Now--I admittedly associate anecdotes like the one above with southern and midwestern states, almost exclusively. Or I did, until the PA Intelligent Design case came up, and was so hard-fought.
Is there no sin in it? offers an interesting take on that snobbery and reverse-snobbery--which I'm as guilty of as the next guy or gal:
Those who would appeal to the uneducated hold that there is a coterie of liberal wealthy academics, atheists all, who spend most of a day out-laughing one another over dark witticisms in French while they rave over food that smells like old socks. The uneducated propose that, in private, these people must actually find bodily fluids funny.I think those observations are true and important, because those stereotypes polarize the opposite sides of the debate about what should and shouldn't be taught; and about how things should or shouldn't be taught. Deep down, she's got me pegged. On some level, I believe that if parents wants their kids to hear about Creation--or Intelligent Design, because frankly, I believe it's the same thing--those parents must be mouth-breathing Nascar fans with GEDs, and living in a 1974 double-wide, thinking frozen tater-tots are a vegetable.
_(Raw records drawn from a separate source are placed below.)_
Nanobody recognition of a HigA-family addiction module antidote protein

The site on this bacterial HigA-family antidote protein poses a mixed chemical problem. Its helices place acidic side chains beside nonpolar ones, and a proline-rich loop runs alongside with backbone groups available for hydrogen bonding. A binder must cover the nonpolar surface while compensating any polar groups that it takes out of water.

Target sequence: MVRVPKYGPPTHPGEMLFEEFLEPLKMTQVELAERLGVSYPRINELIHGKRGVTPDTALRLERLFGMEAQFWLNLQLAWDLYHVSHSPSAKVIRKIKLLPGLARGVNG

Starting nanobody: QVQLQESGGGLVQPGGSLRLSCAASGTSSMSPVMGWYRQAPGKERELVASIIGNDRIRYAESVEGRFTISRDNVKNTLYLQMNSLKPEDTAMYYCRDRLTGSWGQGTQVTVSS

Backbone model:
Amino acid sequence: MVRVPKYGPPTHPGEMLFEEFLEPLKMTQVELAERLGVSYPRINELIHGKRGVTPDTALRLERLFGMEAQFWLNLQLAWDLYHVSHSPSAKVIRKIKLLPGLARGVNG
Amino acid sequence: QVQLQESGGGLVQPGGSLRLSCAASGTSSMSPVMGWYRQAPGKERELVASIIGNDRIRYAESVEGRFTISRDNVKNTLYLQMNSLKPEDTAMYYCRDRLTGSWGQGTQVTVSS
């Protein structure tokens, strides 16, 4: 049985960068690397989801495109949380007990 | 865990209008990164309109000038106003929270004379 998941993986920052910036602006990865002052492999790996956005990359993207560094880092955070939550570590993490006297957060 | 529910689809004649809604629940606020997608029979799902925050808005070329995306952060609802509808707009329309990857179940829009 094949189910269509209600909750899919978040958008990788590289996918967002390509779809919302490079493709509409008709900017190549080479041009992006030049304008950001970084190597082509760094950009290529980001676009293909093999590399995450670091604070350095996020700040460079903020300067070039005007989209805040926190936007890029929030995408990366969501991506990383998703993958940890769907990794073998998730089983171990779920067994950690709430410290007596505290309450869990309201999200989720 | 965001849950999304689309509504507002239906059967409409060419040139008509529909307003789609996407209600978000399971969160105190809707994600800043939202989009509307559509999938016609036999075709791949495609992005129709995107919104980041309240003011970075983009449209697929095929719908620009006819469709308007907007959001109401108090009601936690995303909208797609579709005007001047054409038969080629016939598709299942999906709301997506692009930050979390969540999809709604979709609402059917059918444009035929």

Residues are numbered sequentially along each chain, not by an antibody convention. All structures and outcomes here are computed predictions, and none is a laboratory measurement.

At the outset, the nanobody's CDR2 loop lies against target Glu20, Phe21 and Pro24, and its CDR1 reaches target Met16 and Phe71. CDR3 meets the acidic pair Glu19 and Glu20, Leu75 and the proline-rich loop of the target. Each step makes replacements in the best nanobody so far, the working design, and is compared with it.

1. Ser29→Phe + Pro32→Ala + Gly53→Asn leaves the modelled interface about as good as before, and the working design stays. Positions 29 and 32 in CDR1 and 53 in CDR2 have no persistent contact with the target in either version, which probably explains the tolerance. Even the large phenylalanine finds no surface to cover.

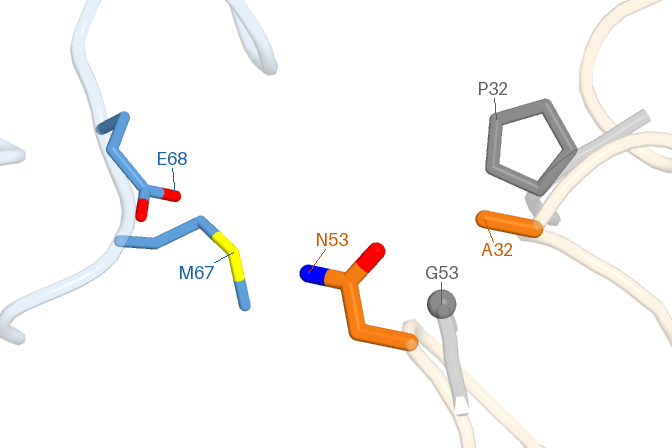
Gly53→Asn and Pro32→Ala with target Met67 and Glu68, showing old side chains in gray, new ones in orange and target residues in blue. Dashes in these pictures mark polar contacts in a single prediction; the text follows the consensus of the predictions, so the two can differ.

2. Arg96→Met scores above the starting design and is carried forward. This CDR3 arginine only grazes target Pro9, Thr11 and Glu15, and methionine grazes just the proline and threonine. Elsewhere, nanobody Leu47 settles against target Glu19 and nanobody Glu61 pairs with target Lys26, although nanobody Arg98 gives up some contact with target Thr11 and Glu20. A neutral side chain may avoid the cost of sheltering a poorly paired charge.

Those who would appeal to the educated claim that there is a tragic sector of the population who are functionally illiterate, watch hours and hours of television, love killing things, and find nothing more wonderful under the sun than a well-timed fart. The educated assume that, in private, these people are deeply, solemnly at one with God.
That is, of course, quite wrong. So how on earth did I develop that conviction? Is this a media thing? How did these careful constructs get built? How did I manage to be so susceptible to them? This isn't a product of how I was raised. We were hardly rich and intellectual liberals--my generation was the first on either side of the family to complete college. So where do these come from, these polarized constructs in my mind?
While we're at it, how do you perceive the state of academic freedom? Are we in danger? Or for the more conservative readers, here--you know who you are *grin*--do you have personal experiences with academic bias? Not stories you've heard, mind you; but things that happened to you or yours.
What is the single most important thing to teach our children?